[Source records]
⟨

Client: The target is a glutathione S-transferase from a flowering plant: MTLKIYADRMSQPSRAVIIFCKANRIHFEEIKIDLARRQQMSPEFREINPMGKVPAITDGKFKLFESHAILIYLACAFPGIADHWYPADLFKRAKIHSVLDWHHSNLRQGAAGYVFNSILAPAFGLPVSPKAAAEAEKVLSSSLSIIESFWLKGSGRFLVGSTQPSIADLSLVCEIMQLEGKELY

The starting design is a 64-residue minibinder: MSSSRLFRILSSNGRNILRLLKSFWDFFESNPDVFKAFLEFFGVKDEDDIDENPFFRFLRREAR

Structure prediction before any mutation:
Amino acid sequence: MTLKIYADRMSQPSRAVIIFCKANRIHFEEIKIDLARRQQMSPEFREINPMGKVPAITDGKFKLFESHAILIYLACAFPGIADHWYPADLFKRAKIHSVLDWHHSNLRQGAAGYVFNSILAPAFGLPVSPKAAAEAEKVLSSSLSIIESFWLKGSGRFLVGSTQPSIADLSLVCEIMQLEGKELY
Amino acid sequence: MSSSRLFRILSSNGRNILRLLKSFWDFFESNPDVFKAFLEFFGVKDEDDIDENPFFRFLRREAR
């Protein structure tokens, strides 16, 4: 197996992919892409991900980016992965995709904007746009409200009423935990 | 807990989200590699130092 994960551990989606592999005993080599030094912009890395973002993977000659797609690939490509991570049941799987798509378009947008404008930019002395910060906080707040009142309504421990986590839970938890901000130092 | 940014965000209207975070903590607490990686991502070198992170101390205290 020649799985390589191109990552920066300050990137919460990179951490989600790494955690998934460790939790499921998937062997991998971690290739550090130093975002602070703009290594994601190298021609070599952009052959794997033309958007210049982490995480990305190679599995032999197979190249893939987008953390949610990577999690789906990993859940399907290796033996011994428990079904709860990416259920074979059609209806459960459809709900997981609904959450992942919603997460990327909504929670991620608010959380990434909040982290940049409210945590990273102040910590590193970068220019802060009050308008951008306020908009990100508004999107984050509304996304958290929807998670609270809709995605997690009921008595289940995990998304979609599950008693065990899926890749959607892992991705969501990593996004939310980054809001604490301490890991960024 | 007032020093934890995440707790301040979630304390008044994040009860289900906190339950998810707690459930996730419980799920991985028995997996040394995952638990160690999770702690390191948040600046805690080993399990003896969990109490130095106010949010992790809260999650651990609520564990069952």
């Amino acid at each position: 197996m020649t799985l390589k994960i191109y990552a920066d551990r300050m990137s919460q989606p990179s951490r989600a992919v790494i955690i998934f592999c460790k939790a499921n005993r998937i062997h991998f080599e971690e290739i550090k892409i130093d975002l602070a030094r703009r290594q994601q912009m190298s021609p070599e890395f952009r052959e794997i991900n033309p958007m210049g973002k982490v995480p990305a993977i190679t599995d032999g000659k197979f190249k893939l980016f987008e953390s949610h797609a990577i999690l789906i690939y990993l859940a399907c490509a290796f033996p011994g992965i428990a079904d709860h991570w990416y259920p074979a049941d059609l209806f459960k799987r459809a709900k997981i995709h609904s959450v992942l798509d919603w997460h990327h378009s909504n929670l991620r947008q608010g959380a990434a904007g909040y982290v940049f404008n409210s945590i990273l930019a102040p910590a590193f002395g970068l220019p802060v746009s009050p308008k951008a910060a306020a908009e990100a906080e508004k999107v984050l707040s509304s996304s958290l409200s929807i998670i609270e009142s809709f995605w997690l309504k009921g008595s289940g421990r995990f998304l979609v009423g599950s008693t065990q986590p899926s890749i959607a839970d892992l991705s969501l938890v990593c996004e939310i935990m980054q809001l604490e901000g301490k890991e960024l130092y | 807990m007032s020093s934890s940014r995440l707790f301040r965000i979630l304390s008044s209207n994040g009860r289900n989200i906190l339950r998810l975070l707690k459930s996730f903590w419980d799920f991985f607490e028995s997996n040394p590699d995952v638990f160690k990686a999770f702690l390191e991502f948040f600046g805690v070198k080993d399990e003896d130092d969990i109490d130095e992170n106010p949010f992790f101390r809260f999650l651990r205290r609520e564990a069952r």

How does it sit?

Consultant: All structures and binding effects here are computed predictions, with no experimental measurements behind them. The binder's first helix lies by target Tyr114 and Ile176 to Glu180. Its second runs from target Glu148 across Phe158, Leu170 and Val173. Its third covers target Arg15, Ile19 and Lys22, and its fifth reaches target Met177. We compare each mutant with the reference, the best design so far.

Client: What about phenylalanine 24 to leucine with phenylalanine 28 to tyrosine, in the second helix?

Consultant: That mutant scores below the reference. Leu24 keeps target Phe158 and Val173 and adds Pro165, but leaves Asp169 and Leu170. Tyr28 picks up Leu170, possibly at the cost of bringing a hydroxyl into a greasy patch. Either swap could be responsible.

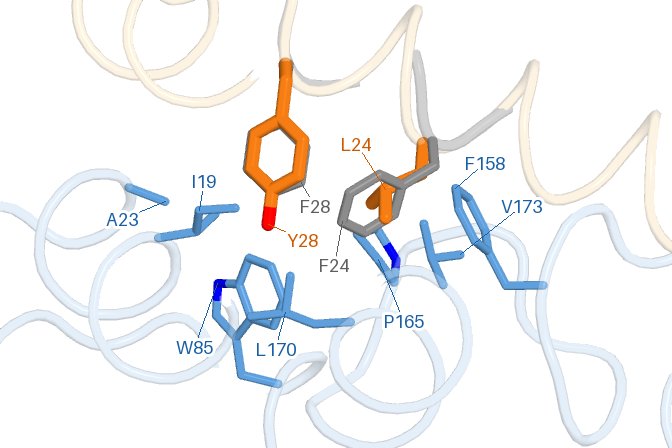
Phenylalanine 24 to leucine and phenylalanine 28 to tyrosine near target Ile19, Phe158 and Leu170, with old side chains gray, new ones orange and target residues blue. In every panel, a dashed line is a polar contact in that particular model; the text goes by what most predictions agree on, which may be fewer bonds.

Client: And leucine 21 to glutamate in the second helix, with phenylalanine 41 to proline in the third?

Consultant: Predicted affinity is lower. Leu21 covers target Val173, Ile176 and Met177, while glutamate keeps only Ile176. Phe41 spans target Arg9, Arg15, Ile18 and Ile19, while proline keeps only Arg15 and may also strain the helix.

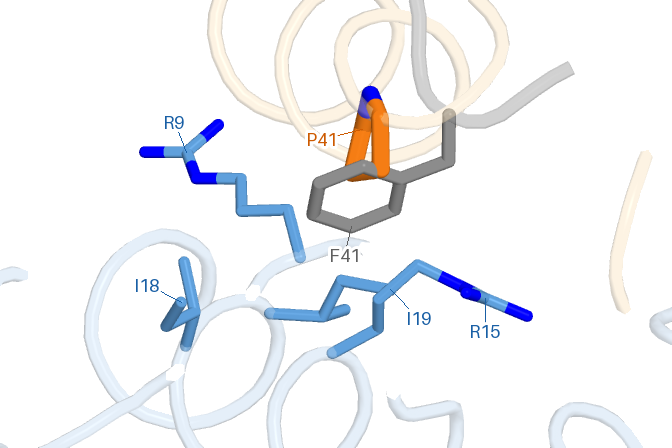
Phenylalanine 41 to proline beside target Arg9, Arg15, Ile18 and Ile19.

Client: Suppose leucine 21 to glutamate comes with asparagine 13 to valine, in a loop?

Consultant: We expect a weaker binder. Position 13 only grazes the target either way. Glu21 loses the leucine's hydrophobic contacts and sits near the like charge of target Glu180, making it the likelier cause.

⟩

# [Description of the task]
Leaving out any pictures, write the records above out exactly as they are.

# [Completed exercise]
Client: The target is a glutathione S-transferase from a flowering plant: MTLKIYADRMSQPSRAVIIFCKANRIHFEEIKIDLARRQQMSPEFREINPMGKVPAITDGKFKLFESHAILIYLACAFPGIADHWYPADLFKRAKIHSVLDWHHSNLRQGAAGYVFNSILAPAFGLPVSPKAAAEAEKVLSSSLSIIESFWLKGSGRFLVGSTQPSIADLSLVCEIMQLEGKELY

The starting design is a 64-residue minibinder: MSSSRLFRILSSNGRNILRLLKSFWDFFESNPDVFKAFLEFFGVKDEDDIDENPFFRFLRREAR

Structure prediction before any mutation:
Amino acid sequence: MTLKIYADRMSQPSRAVIIFCKANRIHFEEIKIDLARRQQMSPEFREINPMGKVPAITDGKFKLFESHAILIYLACAFPGIADHWYPADLFKRAKIHSVLDWHHSNLRQGAAGYVFNSILAPAFGLPVSPKAAAEAEKVLSSSLSIIESFWLKGSGRFLVGSTQPSIADLSLVCEIMQLEGKELY
Amino acid sequence: MSSSRLFRILSSNGRNILRLLKSFWDFFESNPDVFKAFLEFFGVKDEDDIDENPFFRFLRREAR
């Protein structure tokens, strides 16, 4: 197996992919892409991900980016992965995709904007746009409200009423935990 | 807990989200590699130092 994960551990989606592999005993080599030094912009890395973002993977000659797609690939490509991570049941799987798509378009947008404008930019002395910060906080707040009142309504421990986590839970938890901000130092 | 940014965000209207975070903590607490990686991502070198992170101390205290 020649799985390589191109990552920066300050990137919460990179951490989600790494955690998934460790939790499921998937062997991998971690290739550090130093975002602070703009290594994601190298021609070599952009052959794997033309958007210049982490995480990305190679599995032999197979190249893939987008953390949610990577999690789906990993859940399907290796033996011994428990079904709860990416259920074979059609209806459960459809709900997981609904959450992942919603997460990327909504929670991620608010959380990434909040982290940049409210945590990273102040910590590193970068220019802060009050308008951008306020908009990100508004999107984050509304996304958290929807998670609270809709995605997690009921008595289940995990998304979609599950008693065990899926890749959607892992991705969501990593996004939310980054809001604490301490890991960024 | 007032020093934890995440707790301040979630304390008044994040009860289900906190339950998810707690459930996730419980799920991985028995997996040394995952638990160690999770702690390191948040600046805690080993399990003896969990109490130095106010949010992790809260999650651990609520564990069952």
């Amino acid at each position: 197996m020649t799985l390589k994960i191109y990552a920066d551990r300050m990137s919460q989606p990179s951490r989600a992919v790494i955690i998934f592999c460790k939790a499921n005993r998937i062997h991998f080599e971690e290739i550090k892409i130093d975002l602070a030094r703009r290594q994601q912009m190298s021609p070599e890395f952009r052959e794997i991900n033309p958007m210049g973002k982490v995480p990305a993977i190679t599995d032999g000659k197979f190249k893939l980016f987008e953390s949610h797609a990577i999690l789906i690939y990993l859940a399907c490509a290796f033996p011994g992965i428990a079904d709860h991570w990416y259920p074979a049941d059609l209806f459960k799987r459809a709900k997981i995709h609904s959450v992942l798509d919603w997460h990327h378009s909504n929670l991620r947008q608010g959380a990434a904007g909040y982290v940049f404008n409210s945590i990273l930019a102040p910590a590193f002395g970068l220019p802060v746009s009050p308008k951008a910060a306020a908009e990100a906080e508004k999107v984050l707040s509304s996304s958290l409200s929807i998670i609270e009142s809709f995605w997690l309504k009921g008595s289940g421990r995990f998304l979609v009423g599950s008693t065990q986590p899926s890749i959607a839970d892992l991705s969501l938890v990593c996004e939310i935990m980054q809001l604490e901000g301490k890991e960024l130092y | 807990m007032s020093s934890s940014r995440l707790f301040r965000i979630l304390s008044s209207n994040g009860r289900n989200i906190l339950r998810l975070l707690k459930s996730f903590w419980d799920f991985f607490e028995s997996n040394p590699d995952v638990f160690k990686a999770f702690l390191e991502f948040f600046g805690v070198k080993d399990e003896d130092d969990i109490d130095e992170n106010p949010f992790f101390r809260f999650l651990r205290r609520e564990a069952r």

How does it sit?

Consultant: All structures and binding effects here are computed predictions, with no experimental measurements behind them. The binder's first helix lies by target Tyr114 and Ile176 to Glu180. Its second runs from target Glu148 across Phe158, Leu170 and Val173. Its third covers target Arg15, Ile19 and Lys22, and its fifth reaches target Met177. We compare each mutant with the reference, the best design so far.

Client: What about phenylalanine 24 to leucine with phenylalanine 28 to tyrosine, in the second helix?

Consultant: That mutant scores below the reference. Leu24 keeps target Phe158 and Val173 and adds Pro165, but leaves Asp169 and Leu170. Tyr28 picks up Leu170, possibly at the cost of bringing a hydroxyl into a greasy patch. Either swap could be responsible.

Phenylalanine 24 to leucine and phenylalanine 28 to tyrosine near target Ile19, Phe158 and Leu170, with old side chains gray, new ones orange and target residues blue. In every panel, a dashed line is a polar contact in that particular model; the text goes by what most predictions agree on, which may be fewer bonds.

Client: And leucine 21 to glutamate in the second helix, with phenylalanine 41 to proline in the third?

Consultant: Predicted affinity is lower. Leu21 covers target Val173, Ile176 and Met177, while glutamate keeps only Ile176. Phe41 spans target Arg9, Arg15, Ile18 and Ile19, while proline keeps only Arg15 and may also strain the helix.

Phenylalanine 41 to proline beside target Arg9, Arg15, Ile18 and Ile19.

Client: Suppose leucine 21 to glutamate comes with asparagine 13 to valine, in a loop?

Consultant: We expect a weaker binder. Position 13 only grazes the target either way. Glu21 loses the leucine's hydrophobic contacts and sits near the like charge of target Glu180, making it the likelier cause.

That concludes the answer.